### TASK TO COMPLETE
Take the records below and retype them line by line, from the first line through the one containing "Computed backbone of"; stop there.

RECORD EXTRACTS START

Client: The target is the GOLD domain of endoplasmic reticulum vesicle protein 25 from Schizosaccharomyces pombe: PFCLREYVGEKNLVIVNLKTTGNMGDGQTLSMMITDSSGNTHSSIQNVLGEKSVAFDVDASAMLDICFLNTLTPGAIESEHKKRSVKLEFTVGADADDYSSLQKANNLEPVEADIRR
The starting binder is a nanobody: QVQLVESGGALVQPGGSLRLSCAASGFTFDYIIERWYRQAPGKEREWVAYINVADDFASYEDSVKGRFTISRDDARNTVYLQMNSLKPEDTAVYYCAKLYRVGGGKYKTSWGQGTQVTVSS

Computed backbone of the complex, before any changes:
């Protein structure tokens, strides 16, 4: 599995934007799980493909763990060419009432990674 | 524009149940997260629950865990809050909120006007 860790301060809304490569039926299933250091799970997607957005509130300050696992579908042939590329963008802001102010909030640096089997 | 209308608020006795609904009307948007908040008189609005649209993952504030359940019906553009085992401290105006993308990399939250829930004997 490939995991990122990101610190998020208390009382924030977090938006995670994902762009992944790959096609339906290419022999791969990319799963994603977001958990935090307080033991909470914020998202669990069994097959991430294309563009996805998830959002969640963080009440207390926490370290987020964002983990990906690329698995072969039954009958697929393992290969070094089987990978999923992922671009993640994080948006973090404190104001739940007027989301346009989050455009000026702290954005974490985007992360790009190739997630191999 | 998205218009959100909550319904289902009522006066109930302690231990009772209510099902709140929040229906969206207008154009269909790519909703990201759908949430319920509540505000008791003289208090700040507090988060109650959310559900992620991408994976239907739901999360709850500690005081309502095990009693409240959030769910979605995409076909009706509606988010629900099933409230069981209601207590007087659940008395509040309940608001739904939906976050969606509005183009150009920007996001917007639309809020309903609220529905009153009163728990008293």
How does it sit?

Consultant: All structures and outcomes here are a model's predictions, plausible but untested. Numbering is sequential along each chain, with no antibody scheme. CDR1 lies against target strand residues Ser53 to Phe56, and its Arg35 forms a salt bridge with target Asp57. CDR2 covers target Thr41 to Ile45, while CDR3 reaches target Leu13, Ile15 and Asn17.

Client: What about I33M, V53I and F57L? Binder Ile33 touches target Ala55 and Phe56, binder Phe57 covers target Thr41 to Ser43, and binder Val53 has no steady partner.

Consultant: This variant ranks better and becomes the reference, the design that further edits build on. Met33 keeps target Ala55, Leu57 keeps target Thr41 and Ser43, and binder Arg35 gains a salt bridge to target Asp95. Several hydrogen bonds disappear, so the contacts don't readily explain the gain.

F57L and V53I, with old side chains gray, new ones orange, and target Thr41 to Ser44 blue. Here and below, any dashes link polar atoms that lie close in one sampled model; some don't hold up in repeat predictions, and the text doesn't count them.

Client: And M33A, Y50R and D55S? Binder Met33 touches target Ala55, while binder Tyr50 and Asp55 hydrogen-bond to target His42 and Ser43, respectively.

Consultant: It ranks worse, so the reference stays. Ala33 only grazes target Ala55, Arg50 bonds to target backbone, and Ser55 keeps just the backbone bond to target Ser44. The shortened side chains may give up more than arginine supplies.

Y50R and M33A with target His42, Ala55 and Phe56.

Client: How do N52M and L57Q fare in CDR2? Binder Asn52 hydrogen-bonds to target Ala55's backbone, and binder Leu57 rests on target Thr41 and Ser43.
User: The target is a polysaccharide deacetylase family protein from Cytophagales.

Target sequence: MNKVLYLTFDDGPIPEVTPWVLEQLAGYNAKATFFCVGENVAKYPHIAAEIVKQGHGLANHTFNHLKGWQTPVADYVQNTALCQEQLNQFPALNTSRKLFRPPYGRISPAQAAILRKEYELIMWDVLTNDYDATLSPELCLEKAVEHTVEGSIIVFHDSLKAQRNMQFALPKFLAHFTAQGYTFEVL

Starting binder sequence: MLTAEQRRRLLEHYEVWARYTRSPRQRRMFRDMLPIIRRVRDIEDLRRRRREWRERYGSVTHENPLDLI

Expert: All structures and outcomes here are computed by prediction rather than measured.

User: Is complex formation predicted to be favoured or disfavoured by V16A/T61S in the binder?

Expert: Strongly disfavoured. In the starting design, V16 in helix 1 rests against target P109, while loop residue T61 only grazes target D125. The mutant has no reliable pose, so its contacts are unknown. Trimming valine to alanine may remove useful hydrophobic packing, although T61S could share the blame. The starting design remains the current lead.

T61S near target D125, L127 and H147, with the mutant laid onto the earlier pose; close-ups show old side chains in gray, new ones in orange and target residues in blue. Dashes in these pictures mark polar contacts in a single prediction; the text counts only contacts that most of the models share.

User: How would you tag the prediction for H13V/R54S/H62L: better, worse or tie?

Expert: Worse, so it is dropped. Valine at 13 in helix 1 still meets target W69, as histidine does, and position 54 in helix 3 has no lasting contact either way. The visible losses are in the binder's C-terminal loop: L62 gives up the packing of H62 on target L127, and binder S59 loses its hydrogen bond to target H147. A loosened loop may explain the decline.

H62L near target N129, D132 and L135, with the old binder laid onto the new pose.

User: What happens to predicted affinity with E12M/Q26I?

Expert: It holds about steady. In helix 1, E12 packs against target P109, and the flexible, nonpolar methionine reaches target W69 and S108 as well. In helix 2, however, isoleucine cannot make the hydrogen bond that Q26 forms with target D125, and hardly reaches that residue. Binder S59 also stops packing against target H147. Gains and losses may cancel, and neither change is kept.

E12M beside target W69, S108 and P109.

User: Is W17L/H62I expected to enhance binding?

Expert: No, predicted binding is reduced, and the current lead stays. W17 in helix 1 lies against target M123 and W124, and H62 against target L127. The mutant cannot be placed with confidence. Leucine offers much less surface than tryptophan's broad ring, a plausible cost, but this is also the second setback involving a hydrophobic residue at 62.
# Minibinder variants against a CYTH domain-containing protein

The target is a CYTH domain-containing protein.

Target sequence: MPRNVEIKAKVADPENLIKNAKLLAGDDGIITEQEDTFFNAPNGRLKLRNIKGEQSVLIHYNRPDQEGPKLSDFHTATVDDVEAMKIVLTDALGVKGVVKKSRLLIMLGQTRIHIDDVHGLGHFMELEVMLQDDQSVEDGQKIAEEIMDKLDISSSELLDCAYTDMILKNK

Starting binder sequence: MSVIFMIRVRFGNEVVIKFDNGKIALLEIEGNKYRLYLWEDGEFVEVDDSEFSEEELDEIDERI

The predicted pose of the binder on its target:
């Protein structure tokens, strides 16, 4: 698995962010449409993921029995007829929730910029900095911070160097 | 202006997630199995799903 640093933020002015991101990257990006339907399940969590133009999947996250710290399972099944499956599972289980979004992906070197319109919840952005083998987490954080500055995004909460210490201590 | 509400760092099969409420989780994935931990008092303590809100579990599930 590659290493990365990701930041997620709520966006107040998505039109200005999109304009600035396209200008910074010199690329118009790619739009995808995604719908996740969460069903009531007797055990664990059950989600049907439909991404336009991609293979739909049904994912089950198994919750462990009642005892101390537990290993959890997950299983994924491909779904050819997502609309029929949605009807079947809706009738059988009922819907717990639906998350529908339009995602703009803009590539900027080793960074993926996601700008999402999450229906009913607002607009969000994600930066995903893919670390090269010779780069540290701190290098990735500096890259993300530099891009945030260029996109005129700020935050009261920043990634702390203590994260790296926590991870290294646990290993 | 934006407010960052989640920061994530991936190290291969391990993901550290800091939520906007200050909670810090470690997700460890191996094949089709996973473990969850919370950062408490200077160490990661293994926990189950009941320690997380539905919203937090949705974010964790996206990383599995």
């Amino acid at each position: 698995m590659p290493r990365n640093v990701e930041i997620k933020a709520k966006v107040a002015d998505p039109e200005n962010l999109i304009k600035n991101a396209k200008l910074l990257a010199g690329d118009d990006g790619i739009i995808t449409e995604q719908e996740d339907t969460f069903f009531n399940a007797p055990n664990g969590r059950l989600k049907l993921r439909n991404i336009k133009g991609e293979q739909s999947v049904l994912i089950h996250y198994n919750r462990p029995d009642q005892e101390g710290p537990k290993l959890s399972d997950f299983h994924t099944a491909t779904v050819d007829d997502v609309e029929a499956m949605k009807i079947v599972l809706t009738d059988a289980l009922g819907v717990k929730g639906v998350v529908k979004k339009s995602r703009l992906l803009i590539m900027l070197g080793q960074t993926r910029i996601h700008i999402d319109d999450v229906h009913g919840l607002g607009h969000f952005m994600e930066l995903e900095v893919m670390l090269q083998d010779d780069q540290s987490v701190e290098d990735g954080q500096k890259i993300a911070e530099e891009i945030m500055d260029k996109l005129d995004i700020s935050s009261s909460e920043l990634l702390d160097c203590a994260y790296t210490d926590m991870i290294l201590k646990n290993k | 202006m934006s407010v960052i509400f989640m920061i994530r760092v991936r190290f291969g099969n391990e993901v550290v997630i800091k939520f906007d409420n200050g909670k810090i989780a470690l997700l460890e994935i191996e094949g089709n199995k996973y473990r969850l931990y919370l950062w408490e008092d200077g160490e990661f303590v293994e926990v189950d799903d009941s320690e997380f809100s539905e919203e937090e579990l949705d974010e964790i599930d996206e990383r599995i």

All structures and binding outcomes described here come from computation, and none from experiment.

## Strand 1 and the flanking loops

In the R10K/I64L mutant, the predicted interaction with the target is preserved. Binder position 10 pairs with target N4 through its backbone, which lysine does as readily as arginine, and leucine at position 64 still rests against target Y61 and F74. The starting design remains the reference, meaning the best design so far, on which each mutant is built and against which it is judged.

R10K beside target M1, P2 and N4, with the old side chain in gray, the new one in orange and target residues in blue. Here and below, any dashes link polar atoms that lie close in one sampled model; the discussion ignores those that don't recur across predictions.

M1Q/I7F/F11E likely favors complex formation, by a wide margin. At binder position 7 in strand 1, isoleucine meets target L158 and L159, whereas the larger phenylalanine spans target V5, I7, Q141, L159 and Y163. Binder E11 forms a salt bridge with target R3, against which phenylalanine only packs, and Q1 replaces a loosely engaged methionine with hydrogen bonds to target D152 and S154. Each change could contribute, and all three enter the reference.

RECORD EXTRACTS END

### ANSWER TO THIS TASK
Client: The target is the GOLD domain of endoplasmic reticulum vesicle protein 25 from Schizosaccharomyces pombe: PFCLREYVGEKNLVIVNLKTTGNMGDGQTLSMMITDSSGNTHSSIQNVLGEKSVAFDVDASAMLDICFLNTLTPGAIESEHKKRSVKLEFTVGADADDYSSLQKANNLEPVEADIRR
The starting binder is a nanobody: QVQLVESGGALVQPGGSLRLSCAASGFTFDYIIERWYRQAPGKEREWVAYINVADDFASYEDSVKGRFTISRDDARNTVYLQMNSLKPEDTAVYYCAKLYRVGGGKYKTSWGQGTQVTVSS

Computed backbone of the complex, before any changes:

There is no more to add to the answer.